Critics might argue that focusing on "quick wins" and "scrappy builds" risks creating technical debt or fragmented tools that cannot be integrated into the broader technology stack. If every hackathon produces a unique, unconnected script or workflow, the organization could end up with the very "tool sprawl" Kramer warns against. The article acknowledges the need to "incorporate some of the projects" afterward, but the long-term maintenance of these rapid prototypes remains a potential vulnerability.
A Blueprint for Action
Kramer concludes by providing a step-by-step guide for running an internal marketing AI hackathon, moving from the abstract to the operational. She advises leaders to pick a mandatory day, set clear constraints, and ensure that every project is shippable within 24 hours.
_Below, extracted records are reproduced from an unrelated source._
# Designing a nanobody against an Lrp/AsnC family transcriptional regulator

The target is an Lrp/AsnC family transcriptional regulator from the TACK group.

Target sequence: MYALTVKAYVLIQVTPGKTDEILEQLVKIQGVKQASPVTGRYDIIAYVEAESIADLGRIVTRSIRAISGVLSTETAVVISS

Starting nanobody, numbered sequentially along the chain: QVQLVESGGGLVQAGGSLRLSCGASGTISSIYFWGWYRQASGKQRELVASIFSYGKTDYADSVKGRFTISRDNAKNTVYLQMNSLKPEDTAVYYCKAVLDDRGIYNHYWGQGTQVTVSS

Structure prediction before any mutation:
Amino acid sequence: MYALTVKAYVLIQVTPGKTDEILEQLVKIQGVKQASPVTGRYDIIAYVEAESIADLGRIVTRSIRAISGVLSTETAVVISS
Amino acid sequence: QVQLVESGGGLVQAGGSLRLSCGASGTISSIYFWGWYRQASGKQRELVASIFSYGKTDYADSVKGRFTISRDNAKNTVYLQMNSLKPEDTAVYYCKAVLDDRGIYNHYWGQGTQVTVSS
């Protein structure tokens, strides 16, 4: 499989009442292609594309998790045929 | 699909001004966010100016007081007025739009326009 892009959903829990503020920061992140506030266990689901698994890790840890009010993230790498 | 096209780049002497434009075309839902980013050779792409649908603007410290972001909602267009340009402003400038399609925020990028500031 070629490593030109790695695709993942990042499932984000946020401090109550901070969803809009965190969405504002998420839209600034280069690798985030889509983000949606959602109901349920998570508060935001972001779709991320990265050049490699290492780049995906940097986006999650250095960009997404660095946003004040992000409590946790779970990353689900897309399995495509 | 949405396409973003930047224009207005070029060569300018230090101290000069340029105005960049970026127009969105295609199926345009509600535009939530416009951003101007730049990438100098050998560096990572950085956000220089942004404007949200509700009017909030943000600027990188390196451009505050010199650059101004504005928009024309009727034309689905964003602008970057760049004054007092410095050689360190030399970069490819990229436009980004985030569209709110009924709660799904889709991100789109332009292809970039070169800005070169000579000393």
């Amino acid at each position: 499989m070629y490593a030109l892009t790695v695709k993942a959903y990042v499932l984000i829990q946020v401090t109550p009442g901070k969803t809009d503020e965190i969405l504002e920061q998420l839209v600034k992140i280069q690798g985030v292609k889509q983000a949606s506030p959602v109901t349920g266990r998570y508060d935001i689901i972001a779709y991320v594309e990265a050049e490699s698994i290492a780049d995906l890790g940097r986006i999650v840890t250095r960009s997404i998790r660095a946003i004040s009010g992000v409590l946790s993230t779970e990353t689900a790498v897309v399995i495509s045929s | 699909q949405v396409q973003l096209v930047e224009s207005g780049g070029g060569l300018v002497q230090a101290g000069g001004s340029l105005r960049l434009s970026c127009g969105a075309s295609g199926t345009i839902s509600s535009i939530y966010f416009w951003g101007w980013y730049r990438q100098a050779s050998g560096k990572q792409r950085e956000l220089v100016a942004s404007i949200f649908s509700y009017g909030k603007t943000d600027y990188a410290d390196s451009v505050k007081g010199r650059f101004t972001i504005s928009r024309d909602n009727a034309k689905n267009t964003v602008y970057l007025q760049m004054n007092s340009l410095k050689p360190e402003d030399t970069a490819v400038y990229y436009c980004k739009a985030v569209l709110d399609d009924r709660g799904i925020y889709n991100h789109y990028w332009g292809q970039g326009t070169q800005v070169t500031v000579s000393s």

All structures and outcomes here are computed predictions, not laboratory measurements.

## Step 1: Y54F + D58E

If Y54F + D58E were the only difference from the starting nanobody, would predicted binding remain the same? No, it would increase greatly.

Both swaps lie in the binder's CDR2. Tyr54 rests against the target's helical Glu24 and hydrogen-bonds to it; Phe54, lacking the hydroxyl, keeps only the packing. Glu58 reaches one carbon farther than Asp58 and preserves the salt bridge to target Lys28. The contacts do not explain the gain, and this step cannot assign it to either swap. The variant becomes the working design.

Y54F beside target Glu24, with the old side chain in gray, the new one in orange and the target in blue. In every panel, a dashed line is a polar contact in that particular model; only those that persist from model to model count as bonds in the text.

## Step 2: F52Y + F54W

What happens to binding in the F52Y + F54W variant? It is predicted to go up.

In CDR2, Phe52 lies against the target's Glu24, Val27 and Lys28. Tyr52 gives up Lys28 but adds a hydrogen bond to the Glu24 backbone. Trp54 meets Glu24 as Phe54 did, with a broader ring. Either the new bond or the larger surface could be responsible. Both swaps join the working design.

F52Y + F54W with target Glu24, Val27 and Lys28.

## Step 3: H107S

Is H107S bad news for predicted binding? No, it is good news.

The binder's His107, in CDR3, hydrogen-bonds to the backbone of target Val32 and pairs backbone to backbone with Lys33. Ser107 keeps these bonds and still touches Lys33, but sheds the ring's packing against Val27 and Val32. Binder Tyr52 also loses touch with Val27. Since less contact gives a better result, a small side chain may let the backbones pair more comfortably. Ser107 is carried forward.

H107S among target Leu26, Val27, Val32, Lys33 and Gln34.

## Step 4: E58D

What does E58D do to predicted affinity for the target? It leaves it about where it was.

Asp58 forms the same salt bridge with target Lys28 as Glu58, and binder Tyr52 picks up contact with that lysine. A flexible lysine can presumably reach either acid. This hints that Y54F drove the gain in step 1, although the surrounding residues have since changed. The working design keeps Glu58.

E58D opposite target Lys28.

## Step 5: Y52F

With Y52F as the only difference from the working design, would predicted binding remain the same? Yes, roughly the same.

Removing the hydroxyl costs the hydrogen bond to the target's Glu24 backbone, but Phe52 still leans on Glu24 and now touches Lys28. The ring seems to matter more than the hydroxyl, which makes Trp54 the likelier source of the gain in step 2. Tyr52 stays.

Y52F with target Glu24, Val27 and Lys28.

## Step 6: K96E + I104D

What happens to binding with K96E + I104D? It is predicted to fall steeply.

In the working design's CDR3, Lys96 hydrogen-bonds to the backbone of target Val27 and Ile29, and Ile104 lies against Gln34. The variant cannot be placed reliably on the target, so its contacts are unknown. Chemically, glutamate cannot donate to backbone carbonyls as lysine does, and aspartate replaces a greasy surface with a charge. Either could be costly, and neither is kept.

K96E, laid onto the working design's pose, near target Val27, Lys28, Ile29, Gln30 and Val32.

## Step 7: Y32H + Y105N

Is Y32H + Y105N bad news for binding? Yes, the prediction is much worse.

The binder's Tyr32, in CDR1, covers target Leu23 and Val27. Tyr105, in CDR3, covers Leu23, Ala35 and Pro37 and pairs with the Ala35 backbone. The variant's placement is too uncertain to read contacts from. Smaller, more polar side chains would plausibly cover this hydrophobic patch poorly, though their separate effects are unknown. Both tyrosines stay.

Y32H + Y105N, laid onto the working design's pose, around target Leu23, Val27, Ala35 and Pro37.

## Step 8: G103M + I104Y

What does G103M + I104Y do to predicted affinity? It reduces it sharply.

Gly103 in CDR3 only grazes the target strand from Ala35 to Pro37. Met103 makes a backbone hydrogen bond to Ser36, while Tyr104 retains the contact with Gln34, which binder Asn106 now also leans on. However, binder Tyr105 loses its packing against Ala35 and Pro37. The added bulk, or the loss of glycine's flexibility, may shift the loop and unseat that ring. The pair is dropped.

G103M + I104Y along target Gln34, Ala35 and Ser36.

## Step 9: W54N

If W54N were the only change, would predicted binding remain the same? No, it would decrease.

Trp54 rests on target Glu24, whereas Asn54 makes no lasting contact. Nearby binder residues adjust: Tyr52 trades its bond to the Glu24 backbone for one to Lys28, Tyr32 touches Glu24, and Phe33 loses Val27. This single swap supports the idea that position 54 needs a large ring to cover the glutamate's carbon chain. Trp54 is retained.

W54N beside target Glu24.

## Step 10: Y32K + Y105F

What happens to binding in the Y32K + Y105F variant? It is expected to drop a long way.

The emphasis is on momentum: "Don't let this drag into 'we'll present eventually.'" She suggests that the energy of the event should be sustained through demos and even light judging, turning the process into a celebratory event rather than a chore.
The specific tool recommendations—ranging from no-code platforms like Lovable and Retool to design tools like Figma Make—reflect a shift toward "vibe coding," where the barrier to entry for building software is lower than ever. This democratization of development is central to her thesis: if marketers can build their own tools, they no longer need to wait for engineering resources. "We all know it's time to get on board with AI or get left behind," she writes, but the "how" has always been the missing piece. Her solution is to stop waiting for the perfect strategy and start building imperfectly, quickly, and together.
Bottom Line
Emily Kramer's argument is strongest in its rejection of abstract AI strategy in favor of immediate, tangible experimentation; the "hackathon" model effectively bypasses the paralysis that often stalls digital transformation. However, the piece's biggest vulnerability lies in its optimism regarding the long-term viability of rapid prototypes, which may struggle to survive the scrutiny of enterprise governance and maintenance. Leaders should adopt the spirit of the hackathon but must pair it with a rigorous post-event process to ensure these "scrappy builds" evolve into sustainable assets rather than digital clutter.